The programmatic advertising industry is transitioning from a cookie-based era to what could become the age of the clean room. Managing that transition isn’t so easy, though. Publishers are already feeling a little overwhelmed, and marketers are similarly beside themselves at the prospect of picking out where to plug their first-party data.
In a fireside chat during the Digiday Programmatic Marketing Summit in Palm Springs, Calif., on May 5, Omnicom Media Group svp of investment and activation analytics Marc Rossen simplified the situation a bit: “It’s been, in a simple way, around bringing data together in a privacy-compliant way. But we’ve gotten to a place now where it’s much more complex.”

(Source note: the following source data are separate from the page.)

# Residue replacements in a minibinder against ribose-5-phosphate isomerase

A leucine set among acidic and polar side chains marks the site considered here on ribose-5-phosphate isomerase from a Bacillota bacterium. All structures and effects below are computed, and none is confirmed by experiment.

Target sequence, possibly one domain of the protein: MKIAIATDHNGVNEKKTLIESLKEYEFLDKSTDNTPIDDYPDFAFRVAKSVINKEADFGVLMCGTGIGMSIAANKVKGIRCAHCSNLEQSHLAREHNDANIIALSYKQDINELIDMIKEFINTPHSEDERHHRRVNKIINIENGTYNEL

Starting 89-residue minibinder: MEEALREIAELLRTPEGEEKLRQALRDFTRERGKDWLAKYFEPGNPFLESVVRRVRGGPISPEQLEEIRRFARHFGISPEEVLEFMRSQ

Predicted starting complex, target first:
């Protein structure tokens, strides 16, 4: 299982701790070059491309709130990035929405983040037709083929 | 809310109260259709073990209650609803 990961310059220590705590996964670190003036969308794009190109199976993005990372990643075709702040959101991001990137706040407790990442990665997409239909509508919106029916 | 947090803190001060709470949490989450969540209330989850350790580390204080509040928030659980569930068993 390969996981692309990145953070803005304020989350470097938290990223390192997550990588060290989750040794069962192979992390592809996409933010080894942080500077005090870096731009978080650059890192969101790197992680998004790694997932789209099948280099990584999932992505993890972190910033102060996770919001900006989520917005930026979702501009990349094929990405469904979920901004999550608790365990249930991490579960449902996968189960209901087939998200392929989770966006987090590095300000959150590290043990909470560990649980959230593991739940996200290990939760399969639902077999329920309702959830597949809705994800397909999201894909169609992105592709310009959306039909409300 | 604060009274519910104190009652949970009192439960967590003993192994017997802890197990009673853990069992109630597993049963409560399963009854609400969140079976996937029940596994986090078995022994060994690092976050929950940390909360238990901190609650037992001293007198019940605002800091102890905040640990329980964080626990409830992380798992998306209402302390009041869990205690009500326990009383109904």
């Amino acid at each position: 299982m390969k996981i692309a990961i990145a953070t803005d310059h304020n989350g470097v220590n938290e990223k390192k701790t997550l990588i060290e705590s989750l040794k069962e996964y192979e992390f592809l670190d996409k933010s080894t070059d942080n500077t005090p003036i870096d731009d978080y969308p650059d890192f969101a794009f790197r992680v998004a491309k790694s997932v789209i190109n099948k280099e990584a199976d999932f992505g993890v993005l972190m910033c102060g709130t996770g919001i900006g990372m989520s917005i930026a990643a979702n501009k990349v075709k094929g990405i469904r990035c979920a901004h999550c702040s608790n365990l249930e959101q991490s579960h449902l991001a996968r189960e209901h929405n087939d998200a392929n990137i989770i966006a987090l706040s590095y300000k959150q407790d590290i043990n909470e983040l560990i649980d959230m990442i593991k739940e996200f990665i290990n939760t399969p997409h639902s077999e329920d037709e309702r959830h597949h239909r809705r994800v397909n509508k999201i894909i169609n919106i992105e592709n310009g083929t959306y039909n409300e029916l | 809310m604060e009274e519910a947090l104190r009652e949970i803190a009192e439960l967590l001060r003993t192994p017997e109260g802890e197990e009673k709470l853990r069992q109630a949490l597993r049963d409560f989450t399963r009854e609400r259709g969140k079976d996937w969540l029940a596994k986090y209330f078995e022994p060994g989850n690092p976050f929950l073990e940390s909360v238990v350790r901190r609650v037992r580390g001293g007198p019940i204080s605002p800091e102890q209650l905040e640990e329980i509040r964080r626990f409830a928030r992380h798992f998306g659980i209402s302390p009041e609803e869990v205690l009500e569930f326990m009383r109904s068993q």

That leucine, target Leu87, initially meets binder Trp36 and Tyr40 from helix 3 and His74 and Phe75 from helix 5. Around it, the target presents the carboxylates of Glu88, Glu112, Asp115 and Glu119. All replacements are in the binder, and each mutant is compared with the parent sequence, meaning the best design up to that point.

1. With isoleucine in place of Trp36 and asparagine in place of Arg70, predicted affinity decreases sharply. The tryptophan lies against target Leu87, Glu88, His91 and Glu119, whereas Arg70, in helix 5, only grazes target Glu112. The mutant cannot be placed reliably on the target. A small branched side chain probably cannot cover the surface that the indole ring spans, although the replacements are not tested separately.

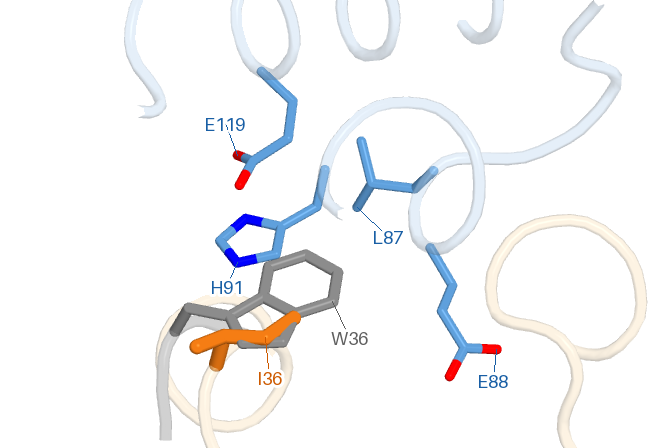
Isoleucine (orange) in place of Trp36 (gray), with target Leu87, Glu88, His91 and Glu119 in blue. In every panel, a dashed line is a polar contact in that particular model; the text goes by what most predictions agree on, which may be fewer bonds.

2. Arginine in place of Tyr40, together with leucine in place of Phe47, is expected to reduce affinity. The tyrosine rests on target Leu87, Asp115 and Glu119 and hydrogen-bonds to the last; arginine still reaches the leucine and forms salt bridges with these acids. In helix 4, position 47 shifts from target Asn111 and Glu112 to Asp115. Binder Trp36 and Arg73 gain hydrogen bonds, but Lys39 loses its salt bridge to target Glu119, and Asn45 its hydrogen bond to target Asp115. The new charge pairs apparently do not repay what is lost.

One example of clean rooms’ complexity is that, while typically associated with first-party data, a marketer is not required to have first-party of its own to use a clean room, according to Rossen. “For an advertiser or brand, in particular, whether you have first-party data at scale or not is really not the question,” he said. “What the question is is how are you bringing yourself today in a capability, in a position to use clean rooms in your ecosystem for media impact management, optimization and really planning and investment insights as well.”
Those use cases will be contingent on publishers and platforms plugging their own first-party data into clean rooms for advertisers to be able to measure and assess their campaigns’ performance. And while some on the sell-side are still sorting out their clean room strategies, others such as Disney, Google, Meta and NBCUniversal have either rolled out or begun testing clean rooms with advertisers and agencies like OMG.
“Every major supply-side publisher is going to be building out their own clean room environment,” Rossen said. Some will rely on clean room providers, such as Habu, InfoSum and Snowflake, which can facilitate some interoperability among publishers’ clean rooms, while others will opt to build their own proprietary clean rooms.
Of course, the widespread rollout of clean room options complicates matters in its own way. Publishers have already complained about the prospect of needing to support all kinds of different clean rooms, and Rossen acknowledged this complexity.
“The challenge is going to become how do we take all these disparate clean rooms — if you have media dollars in a walled garden ecosystem, media dollars in streaming and TV, media dollars in multiple different places — how are you going to bring that all together to look at a consolidated holistic view of your media investment. [This connection among clean rooms] is the next challenge we have to tackle together,” Rossen said.
But doesn’t the idea of connecting data across clean rooms defeat the entire purpose of having these information-safe houses? Nope, said Rossen. “It doesn’t defeat the purpose because it’s about protection of data rights.”
Rossen explained the clean rooms’ function for protecting data in a way that recalled an analogy of a locked metal briefcase handcuffed to a courier’s wrist in order to secure its custody. In that analogy, the clean room would be the briefcase, its contents would be the data and the courier would be the clean room provider.
All analogies are oversimplifications, but this one would seem to hold up once there are standards in place that would enable data stored in one clean room to be shared into another clean room while complying with privacy regulations as well as companies’ own privacy policies. When it comes to clean rooms that level of standardized interoperability appears to be the biggest challenge and complexity of all.
“How do you share data in a more privacy-compliant way without any identity at all through using analytics and algorithmic matching, which is a step above where we are today?” Rossen said. He noted that the IAB Tech Lab’s Privacy Enhancing Technologies working group — of which he’s a member — is working on such standardization. “No clarity on what that’s exactly going to be yet, but that’s the direction we’re heading together.”